Theoretical Challenges in Galaxy Formation

Abstract

Numerical simulations have become a major tool for understanding galaxy formation and evolution. Over the decades the field has made significant progress. It is now possible to simulate the formation of individual galaxies and galaxy populations from well-defined initial conditions with realistic abundances and global properties. An essential component of the calculation is to correctly estimate the inflow to and outflow from forming galaxies because observations indicating low formation efficiency and strong circumgalactic presence of gas are persuasive. Energetic “feedback” from massive stars and accreting supermassive black holes—generally unresolved in cosmological simulations—plays a major role in driving galactic outflows, which have been shown to regulate many aspects of galaxy evolution. A surprisingly large variety of plausible subresolution models succeeds in this exercise. They capture the essential characteristics of the problem, i.e., outflows regulating galactic gas flows, but their predictive power is limited.
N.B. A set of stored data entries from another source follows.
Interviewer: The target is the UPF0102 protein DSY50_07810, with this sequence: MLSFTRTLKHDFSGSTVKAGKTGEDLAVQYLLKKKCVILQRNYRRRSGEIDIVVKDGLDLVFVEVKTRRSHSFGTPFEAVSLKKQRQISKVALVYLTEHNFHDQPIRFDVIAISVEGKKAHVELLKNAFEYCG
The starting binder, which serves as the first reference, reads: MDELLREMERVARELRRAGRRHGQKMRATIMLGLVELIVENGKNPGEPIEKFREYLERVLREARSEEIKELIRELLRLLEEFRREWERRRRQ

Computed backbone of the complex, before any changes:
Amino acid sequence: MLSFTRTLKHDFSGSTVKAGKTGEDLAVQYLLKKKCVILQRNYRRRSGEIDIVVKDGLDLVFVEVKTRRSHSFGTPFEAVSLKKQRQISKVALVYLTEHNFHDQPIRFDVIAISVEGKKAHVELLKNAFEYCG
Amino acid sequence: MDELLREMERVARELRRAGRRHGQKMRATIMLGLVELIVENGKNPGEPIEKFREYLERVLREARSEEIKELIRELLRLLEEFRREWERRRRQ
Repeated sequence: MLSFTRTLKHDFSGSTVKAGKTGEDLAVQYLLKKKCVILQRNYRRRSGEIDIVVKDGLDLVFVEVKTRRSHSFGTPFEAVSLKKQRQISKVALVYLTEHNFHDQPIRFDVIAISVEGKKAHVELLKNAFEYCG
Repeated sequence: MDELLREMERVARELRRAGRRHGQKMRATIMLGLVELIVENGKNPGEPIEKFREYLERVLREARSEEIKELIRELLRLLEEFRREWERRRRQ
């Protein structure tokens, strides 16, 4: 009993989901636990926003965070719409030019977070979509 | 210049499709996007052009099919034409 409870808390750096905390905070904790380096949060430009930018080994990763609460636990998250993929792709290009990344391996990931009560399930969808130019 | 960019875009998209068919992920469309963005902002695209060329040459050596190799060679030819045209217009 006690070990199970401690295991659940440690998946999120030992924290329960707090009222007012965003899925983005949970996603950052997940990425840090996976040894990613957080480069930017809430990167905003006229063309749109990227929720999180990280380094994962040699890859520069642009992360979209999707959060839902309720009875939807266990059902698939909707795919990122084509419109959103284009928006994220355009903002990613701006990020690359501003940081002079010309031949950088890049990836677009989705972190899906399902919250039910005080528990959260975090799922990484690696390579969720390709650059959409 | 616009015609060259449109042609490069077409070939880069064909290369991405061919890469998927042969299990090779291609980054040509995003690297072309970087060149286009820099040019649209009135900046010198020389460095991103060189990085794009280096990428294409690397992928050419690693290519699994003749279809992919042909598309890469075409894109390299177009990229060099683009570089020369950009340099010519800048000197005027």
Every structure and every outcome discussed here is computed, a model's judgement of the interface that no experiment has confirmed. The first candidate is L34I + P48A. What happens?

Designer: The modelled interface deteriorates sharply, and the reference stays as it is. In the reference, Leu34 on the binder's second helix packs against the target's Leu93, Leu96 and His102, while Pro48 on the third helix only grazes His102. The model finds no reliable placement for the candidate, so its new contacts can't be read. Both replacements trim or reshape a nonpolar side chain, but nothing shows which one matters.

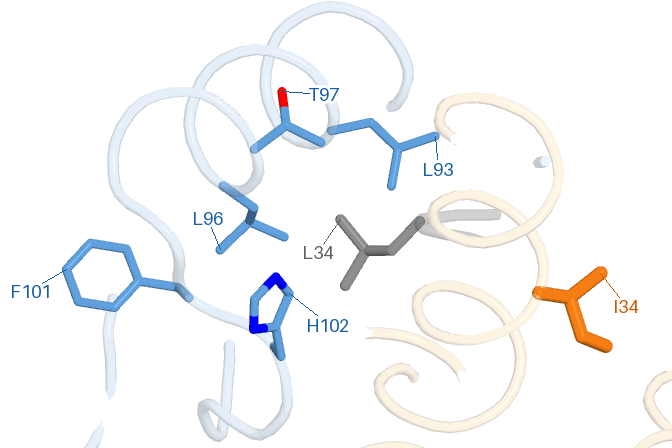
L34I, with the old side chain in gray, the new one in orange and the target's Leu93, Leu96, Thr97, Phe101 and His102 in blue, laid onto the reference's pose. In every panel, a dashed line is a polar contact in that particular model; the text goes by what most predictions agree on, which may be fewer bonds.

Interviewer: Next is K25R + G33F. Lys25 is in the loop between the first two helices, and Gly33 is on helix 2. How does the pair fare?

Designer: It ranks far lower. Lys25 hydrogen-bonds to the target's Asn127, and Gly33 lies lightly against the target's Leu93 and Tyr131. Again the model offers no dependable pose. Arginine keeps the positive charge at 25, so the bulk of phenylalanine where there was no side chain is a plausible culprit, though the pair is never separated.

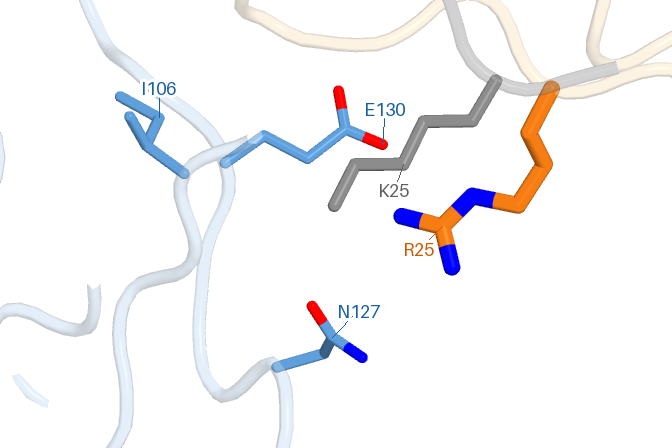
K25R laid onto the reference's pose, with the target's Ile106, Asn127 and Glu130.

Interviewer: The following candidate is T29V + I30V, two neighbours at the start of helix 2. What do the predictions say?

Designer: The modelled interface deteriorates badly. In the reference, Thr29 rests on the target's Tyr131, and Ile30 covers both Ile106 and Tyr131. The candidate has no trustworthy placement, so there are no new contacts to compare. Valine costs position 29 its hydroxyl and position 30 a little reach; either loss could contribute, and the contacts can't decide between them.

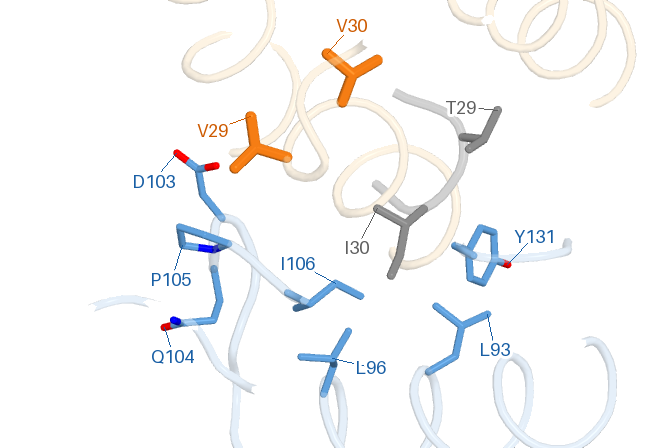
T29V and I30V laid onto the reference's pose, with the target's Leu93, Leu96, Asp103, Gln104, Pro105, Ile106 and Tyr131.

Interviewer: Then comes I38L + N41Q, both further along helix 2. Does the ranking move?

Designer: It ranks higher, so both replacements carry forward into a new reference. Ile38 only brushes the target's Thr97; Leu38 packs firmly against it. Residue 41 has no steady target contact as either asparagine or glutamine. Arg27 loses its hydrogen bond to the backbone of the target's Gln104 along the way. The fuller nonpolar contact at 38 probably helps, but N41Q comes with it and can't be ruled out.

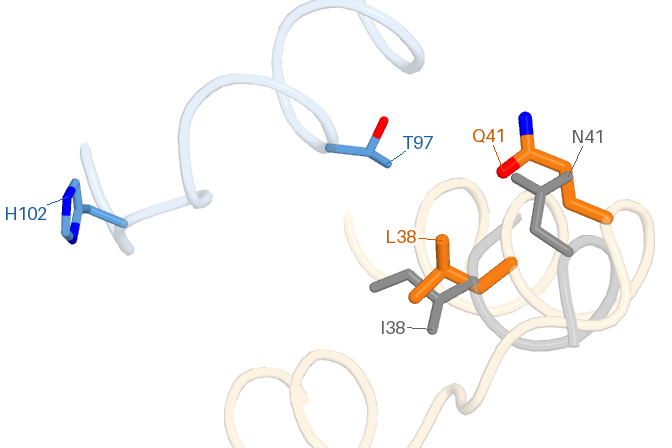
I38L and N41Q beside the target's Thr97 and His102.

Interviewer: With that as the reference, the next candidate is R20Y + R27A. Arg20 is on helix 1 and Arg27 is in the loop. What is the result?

In this review, we focus on one major challenge for galaxy formation theory: to understand the underlying physical processes that regulate the structure of the interstellar medium, star formation, and the driving of galactic outflows. This requires accurate physical models and numerical simulations, which can precisely describe the multiphase structure of the interstellar medium on the currently unresolved few hundred parsec scales of large-scale cosmological simulations. Such models ultimately require the full accounting for the dominant cooling and heating processes, the radiation and winds from massive stars and accreting black holes, and an accurate treatment of supernova explosions as well as the nonthermal components of the interstellar medium like magnetic fields and cosmic rays.